Here is a long and excellent post, whereby Robin outs himself as a strange kind of environmentalist. Do need the whole thing, but here is one summary excerpt:
So, bottom line, the future great filter scenario that most concerns me is one where our solar-system-bound descendants have killed most of nature, can’t yet colonize other stars, are general predators and prey of each other, and have fallen into a short-term-predatory-focus equilibrium where predators can easily see and travel to most all prey. Yes there are about a hundred billion comets way out there circling the sun, but even that seems a small enough number for predators to careful map and track all of them.

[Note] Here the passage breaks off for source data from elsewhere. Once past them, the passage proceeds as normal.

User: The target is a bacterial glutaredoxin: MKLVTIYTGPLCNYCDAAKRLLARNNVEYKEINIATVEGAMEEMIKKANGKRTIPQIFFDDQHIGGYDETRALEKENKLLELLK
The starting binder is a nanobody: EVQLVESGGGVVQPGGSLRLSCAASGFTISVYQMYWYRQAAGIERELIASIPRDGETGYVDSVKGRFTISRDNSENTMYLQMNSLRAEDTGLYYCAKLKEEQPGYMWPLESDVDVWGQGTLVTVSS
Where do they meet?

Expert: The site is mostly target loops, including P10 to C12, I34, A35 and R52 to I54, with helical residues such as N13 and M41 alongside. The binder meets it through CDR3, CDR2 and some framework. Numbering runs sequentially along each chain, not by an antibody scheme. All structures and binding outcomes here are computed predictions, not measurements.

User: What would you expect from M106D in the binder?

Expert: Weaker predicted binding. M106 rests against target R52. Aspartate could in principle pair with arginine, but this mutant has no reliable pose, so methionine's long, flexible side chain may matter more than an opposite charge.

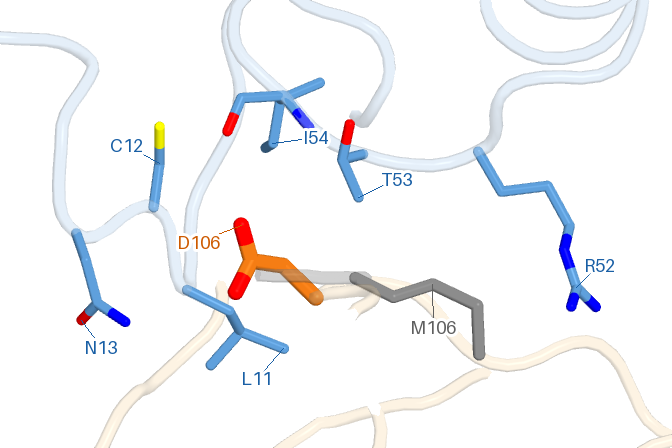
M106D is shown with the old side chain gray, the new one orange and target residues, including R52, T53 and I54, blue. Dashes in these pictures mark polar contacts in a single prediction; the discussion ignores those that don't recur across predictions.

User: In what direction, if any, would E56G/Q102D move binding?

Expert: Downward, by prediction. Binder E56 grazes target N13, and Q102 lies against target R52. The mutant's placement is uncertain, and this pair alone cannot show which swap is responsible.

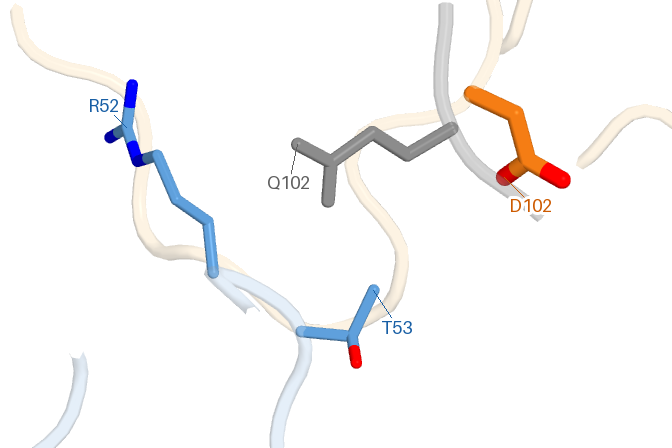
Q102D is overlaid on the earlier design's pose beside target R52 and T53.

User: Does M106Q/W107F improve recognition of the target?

“At first they came for the rabbits…and then they came for me.” I find that intriguing, but I have a more marginalist approach, and perhaps one which encompasses Robin’s hypothesis as a special case. The death of human (and other) civilizations may be a bit like the death of the human body through old age, namely a whole bunch of things go wrong at once. If there were a single key problem, it would be easier to find a patch and prolong things for just a bit more. But if we have reason to believe that, eventually, many things will go wrong at once…such a concatenation of problems is more likely to defeat us. So my nomination for The Great Filter, in a nutshell, is “everything going wrong at once.” The simplest underlying model here is that a) problems accumulate, b) resources can be directed to help solve problems, and c) sometimes problems accumulate more rapidly than they can be solved.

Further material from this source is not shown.